With an average of 5500 to 6000 meters (about 3.42 to 3.73 miles) altitude and around 500,000 square kilometers (about 193,051 square miles) area, most Kunlun Mountains are covered by snow.
Only a tiny part of Kunlun Mountains is open to tourists, while most of it is still shrouded in mystery.
Three Mystical Islands On East
Penglai, Fangzhang, and Yingzhou are three grand islands or mountains floating in the sea in the east of China.
In those mythical mountains, all palaces are made of jade, silver, and gold, all animals and plants are pure white as clouds, and some powerful deities live there.
The supreme deity Dong Wanggong there, is in charge of all male deities
Therefore, Emperor Qin Shi Huang (259 BC — 210 BC) and Emperor Wu of Han (156 BC — 87 BC), two of the greatest monarchs in Chinese history, visited there in search of immortals.
After Qin Shi Huang commanded to build three islands in a big lake in his palace to simulate these three mythical mountains in the east, the Three Islands in One Lake layout was followed by most emperors of China in their Imperial Palaces.
Penglai Island Painted by Artist Qiu Ying (about 1498 — 1552) — Poly Art Museum
Holy Mountains From Mythology and Folklore
Mythological Mountains from Legend
Hundreds of holy and mysterious mountains are recorded in the ancient mythological geology masterpiece the Classic of Mountains and Seas. Some famous ones are essential places in Chinese mythology and folklore.
Danxue Mountain: A magic mountain full of gold and jade, the place the Chinese Phoenix or Fenghuang lives in.
Qingqiu Mountain: With jade on the southern side and cyan mineral pigment on the north, Qingqiu is the hometown of the Nine-Tailed Fox or Jiu Wei Hu.
Fajiu Mountain: Covered by trees and rocks, this is the place where the vengeance Jingwei stays.
Mount Buzhou: Buzhou locates northwest of the Kunlun Mountains, in a frigid area, and used to be the pillar that supports heaven, which later got crashed by Gong Gong.

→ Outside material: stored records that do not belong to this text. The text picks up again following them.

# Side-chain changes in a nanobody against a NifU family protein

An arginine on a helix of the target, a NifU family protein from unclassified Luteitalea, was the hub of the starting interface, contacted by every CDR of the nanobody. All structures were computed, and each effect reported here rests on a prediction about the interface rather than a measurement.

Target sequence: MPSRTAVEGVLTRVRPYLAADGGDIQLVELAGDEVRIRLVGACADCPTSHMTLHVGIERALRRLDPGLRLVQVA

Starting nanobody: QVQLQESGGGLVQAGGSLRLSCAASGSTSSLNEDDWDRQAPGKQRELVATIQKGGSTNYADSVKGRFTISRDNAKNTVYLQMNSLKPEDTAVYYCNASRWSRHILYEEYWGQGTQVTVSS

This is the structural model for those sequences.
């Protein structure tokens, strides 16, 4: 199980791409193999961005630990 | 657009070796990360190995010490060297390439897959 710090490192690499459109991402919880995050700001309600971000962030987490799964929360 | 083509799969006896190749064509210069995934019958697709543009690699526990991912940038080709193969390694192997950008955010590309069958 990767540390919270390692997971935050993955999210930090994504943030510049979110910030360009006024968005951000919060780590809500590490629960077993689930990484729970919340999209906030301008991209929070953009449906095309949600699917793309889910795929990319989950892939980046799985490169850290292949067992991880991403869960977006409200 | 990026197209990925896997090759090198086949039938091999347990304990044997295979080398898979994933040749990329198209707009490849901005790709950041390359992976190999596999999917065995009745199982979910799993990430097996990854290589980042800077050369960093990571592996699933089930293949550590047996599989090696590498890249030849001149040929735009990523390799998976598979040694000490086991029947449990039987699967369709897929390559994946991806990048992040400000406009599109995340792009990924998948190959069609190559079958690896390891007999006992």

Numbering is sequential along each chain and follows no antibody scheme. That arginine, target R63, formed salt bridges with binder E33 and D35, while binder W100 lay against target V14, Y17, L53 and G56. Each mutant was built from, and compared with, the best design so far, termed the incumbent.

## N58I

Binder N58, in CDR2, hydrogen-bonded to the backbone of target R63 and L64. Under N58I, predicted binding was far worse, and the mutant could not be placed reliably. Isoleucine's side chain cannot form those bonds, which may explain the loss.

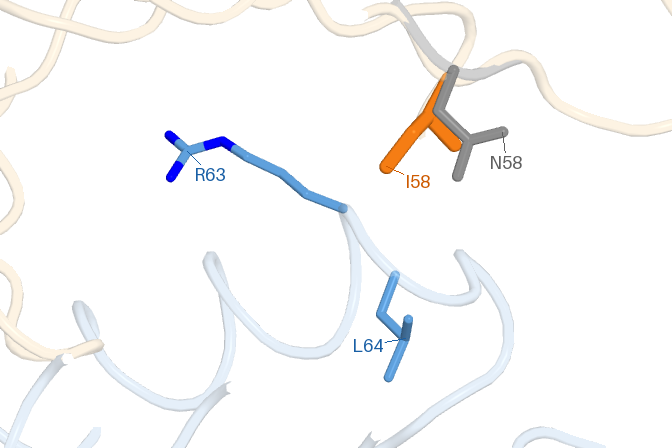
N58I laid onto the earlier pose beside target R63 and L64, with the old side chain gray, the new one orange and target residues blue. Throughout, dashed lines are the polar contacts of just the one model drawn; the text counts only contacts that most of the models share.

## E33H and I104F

Changliu Mountain: Beasts here have colorful tails, birds have bright heads, and jade from Changliu is radiant. On top of the mountain lives the deity Shaohao.
Mystical Mountains from Chinese Legend, Picture from Yigerende Xiuxing.
Geological Mountains with Mystical Power
Besides those from legends and books, some mountains in the real world had been endowed with mystical power and meanings.
Mount Tai -- the Connection of Heaven and Acheron
Mount Tai in Shandong Province is believed as the place that connected the worlds of celestial, human, and ghosts.
At the foot of Mount Tai is the entrance to the underworld, where all the ghosts would go through. On the top, however, is a path to heaven.
Hence, accomplished emperors would hold the grandest Fengshan Ceremony there, which made Mount Tai the holiest mountain with significant mythological and political meaning in Chinese culture.
Ancient Stairs and Buildings on Mount Tai of Shandong Province.
Great Mountains with Mystical Meanings
Since the late Han Dynasty (202 BC — 220 AD), Taoism Religion appeared, and Buddhism was introduced. Meanwhile, local mythology and folklore kept thriving.
Gradually, many magnificent mountains, rivers, and lakes have their deities, from both religions and local legends, guarding those places and protecting local inhabitants.
Taoists and Buddhists have been practicing in those quiet, fancy places for thousands of years, during which they built many spectacular temples, pagodas, and grottoes.
Great Heroes and Legends on Central Plain
Ancient China's Central Plain was where many deities, creatures, and people lived and fought.
Together they survived and built some strong clans, formed ancient Chinese culture, and left some legendary stories.
Mythical Creatures in Chinese Folklore and Mythology
In this mythological world lives many mythical creatures. Some are documented in The Classic of Mountains and Seas, others from other mythology books and local folklore.
They have been used in divination, worship, or other mysterious rites. Images of some lucky ones are widely applied in clothes, decoration, and architecture, most of which are still quite popular nowadays.
Meanwhile, this fabulous mythological world and those creatures are essential elements of today's Xianxia Culture.